🤖 AI Summary
Traditional vision attention mechanisms suffer from two fundamental limitations: quadratic computational complexity and poor focus capability in linear variants. This paper proposes SEMA, a novel attention framework that first formally defines generalized attention and theoretically proves its inherent dispersion property. Leveraging this insight, SEMA introduces a dual-path “localization + averaging” architecture: token localization suppresses weight dispersion, while theoretically consistent arithmetic mean aggregation restores focusing ability—preserving linear complexity. Furthermore, SEMA integrates Mamba-inspired state-space modeling to enhance long-range dependency capture. On ImageNet-1K, SEMA significantly outperforms vision Mamba models of comparable parameter count; notably, its performance gain increases with larger image resolutions, demonstrating superior scalability and effectiveness.
📝 Abstract
Attention is the critical component of a transformer. Yet the quadratic computational complexity of vanilla full attention in the input size and the inability of its linear attention variant to focus have been challenges for computer vision tasks.
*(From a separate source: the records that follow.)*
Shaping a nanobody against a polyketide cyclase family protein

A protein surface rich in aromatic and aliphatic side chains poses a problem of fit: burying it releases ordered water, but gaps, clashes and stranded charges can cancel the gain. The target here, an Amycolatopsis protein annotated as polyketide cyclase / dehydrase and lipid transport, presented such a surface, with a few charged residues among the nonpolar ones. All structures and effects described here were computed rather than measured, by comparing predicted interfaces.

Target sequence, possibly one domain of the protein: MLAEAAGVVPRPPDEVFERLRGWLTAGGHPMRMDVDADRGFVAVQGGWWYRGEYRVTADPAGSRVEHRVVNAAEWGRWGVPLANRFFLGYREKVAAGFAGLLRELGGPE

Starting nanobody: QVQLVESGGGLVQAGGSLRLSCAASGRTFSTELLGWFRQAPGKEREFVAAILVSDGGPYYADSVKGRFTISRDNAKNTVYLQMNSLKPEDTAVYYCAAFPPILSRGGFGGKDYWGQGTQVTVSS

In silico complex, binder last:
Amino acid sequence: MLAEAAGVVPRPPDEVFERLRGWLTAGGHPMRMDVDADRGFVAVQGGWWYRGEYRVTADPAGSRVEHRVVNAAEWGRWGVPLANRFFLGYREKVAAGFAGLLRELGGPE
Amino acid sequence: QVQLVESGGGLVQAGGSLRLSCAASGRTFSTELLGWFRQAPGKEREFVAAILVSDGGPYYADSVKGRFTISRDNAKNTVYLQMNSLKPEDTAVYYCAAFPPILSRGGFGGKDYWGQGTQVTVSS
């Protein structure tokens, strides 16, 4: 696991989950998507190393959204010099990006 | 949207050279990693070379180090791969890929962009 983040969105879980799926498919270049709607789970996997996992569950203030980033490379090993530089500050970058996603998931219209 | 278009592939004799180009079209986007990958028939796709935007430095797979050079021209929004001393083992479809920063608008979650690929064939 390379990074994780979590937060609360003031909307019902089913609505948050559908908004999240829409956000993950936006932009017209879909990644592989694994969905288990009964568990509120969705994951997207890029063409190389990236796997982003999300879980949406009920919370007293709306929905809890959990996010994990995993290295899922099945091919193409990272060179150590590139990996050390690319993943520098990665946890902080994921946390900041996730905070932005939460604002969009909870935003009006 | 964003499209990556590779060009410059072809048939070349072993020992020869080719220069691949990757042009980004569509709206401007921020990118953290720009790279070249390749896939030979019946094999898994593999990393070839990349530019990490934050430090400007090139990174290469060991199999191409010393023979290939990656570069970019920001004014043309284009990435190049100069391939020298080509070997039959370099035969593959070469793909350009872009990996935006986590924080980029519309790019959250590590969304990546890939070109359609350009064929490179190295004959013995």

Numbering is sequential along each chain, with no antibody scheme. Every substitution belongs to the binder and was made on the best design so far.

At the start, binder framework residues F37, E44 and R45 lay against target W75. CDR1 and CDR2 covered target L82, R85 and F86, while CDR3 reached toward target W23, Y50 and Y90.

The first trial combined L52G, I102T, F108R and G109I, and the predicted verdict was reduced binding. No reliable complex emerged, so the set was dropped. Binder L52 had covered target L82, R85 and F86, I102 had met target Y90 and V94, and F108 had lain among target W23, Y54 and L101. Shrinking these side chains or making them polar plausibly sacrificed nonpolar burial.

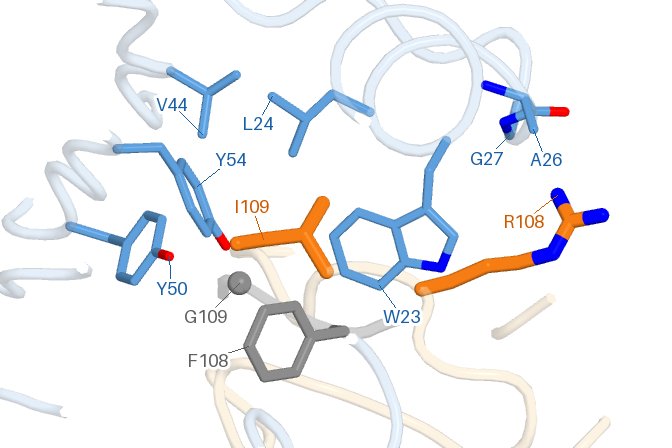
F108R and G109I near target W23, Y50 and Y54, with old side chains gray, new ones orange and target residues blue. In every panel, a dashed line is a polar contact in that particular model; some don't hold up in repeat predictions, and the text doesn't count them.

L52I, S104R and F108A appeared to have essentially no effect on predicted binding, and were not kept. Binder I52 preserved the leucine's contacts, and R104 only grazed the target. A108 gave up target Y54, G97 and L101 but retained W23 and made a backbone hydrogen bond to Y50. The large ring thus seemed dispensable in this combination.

We provide a mathematical definition of generalized attention and formulate both vanilla softmax attention and linear attention within the general framework. We prove that generalized attention disperses, that is, as the number of keys tends to infinity, the query assigns equal weights to all keys. Motivated by the dispersion property and recent development of Mamba form of attention, we design Scalable and Efficient Mamba like Attention (SEMA) which utilizes token localization to avoid dispersion and maintain focusing, complemented by theoretically consistent arithmetic averaging to capture global aspect of attention. We support our approach on Imagenet-1k where classification results show that SEMA is a scalable and effective alternative beyond linear attention, outperforming recent vision Mamba models on increasingly larger scales of images at similar model parameter sizes.